The King unlocked his black chest and took out the sack of little green beans and handed them to Peter Marlowe. “You like to fix them?”
As Peter Marlowe took them out to the tap to begin washing them, the King opened a can of bully and carefully eased the contents onto a plate.
Peter Marlowe came back with the beans. They were well washed and no husks floated in the clean water. Good, the King thought. Don’t have to tell Peter twice. And the aluminum container had exactly the right amount of water — six times the height of the beans.
He set it on the hot plate and added a large spoonful of sugar and two pinches of salt. Then he added half the can of bully. “Is it your birthday?” Peter Marlowe asked.
“Huh?”
“Katchang idju and bully, in one meal?”
“You just don’t live right.”
Peter Marlowe was tantalized by the aroma and the bubble of the stew. The last weeks had been rough. The discovery of the radio had hurt the camp. The Japanese Commandant had “regretfully” cut the camp’s rations due to “bad harvests,” so even the tiny desperation stocks of the units had gone. Miraculously, there had been no other repercussions. Except the cut in food.
In Peter Marlowe’s unit, the cut had hit Mac the worst. The cut and the uselessness of their water-bottled radio.

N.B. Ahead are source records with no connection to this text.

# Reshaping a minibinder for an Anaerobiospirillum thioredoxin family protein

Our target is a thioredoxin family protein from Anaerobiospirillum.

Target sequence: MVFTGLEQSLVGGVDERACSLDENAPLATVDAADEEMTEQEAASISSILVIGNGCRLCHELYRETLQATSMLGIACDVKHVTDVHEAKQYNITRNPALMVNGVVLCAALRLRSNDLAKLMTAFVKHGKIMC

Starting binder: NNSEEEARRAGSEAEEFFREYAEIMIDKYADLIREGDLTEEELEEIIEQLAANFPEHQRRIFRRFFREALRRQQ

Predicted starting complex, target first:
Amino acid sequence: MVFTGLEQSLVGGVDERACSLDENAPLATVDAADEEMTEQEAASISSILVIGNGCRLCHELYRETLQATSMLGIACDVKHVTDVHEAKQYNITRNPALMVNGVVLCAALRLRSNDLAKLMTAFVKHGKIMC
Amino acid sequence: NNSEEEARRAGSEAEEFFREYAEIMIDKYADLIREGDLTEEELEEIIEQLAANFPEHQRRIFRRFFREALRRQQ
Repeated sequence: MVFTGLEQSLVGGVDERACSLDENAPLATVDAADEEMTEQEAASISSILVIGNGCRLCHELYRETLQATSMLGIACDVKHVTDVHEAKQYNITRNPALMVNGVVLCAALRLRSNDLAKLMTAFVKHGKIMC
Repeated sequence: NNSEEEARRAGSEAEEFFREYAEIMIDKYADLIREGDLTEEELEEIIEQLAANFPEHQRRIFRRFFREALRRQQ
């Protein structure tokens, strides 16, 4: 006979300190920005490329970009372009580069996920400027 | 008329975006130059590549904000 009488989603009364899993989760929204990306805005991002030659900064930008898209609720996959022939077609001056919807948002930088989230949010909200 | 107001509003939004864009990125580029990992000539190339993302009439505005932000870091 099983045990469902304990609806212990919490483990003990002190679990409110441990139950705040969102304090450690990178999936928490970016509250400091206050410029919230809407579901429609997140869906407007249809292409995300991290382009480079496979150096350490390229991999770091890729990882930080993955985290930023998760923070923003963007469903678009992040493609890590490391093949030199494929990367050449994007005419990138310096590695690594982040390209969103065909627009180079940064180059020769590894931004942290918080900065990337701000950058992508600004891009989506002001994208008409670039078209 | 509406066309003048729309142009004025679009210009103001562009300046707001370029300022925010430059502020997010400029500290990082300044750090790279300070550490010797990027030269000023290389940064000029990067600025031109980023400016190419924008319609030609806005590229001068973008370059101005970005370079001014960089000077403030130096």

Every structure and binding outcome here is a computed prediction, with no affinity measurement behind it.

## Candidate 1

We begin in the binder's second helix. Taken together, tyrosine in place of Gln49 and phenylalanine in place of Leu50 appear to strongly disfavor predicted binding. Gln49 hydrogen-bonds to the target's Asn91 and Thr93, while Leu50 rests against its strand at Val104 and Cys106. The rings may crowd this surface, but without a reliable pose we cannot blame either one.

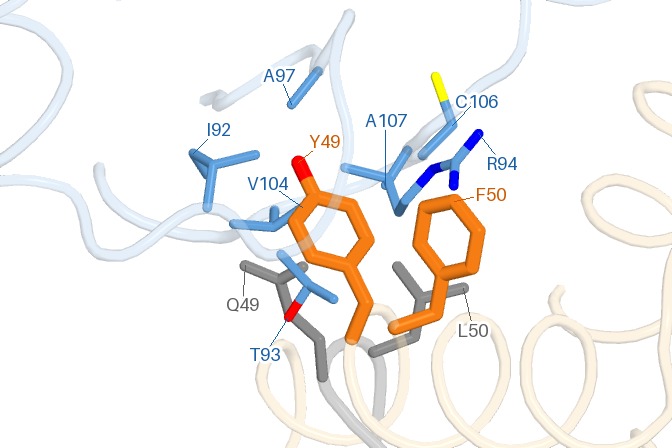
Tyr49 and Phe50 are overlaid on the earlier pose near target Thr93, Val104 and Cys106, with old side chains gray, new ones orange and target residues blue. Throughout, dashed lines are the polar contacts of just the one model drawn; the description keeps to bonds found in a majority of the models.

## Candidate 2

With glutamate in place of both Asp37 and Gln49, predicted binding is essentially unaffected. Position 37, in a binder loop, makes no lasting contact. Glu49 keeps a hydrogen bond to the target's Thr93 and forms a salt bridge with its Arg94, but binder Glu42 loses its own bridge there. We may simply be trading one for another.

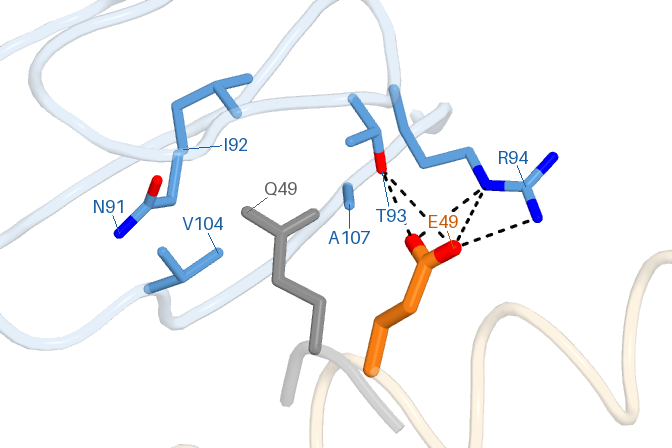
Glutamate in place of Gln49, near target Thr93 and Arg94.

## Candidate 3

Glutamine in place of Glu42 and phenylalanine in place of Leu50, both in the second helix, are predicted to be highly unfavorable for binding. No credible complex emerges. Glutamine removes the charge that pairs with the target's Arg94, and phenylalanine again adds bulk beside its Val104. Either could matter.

“Dammit,” Mac had sworn after weeks of trying to trace the trouble. “It’s nae use, laddies. Without taking the bleeding thing apart I canna do a thing. Everything seems correct. Without some tools an’ a battery of sorts, I canna find the fault.”
Then Larkin had somehow acquired a tiny battery and Mac had gathered his waning strength and gone back to testing, checking and rechecking. Yesterday, while he was testing, he had gasped and fainted, deep in a malarial coma. Peter Marlowe and Larkin had carried him up to the hospital and laid him on a bed. The doctor had said that it was just malaria, but with such a spleen, it could easily become very dangerous.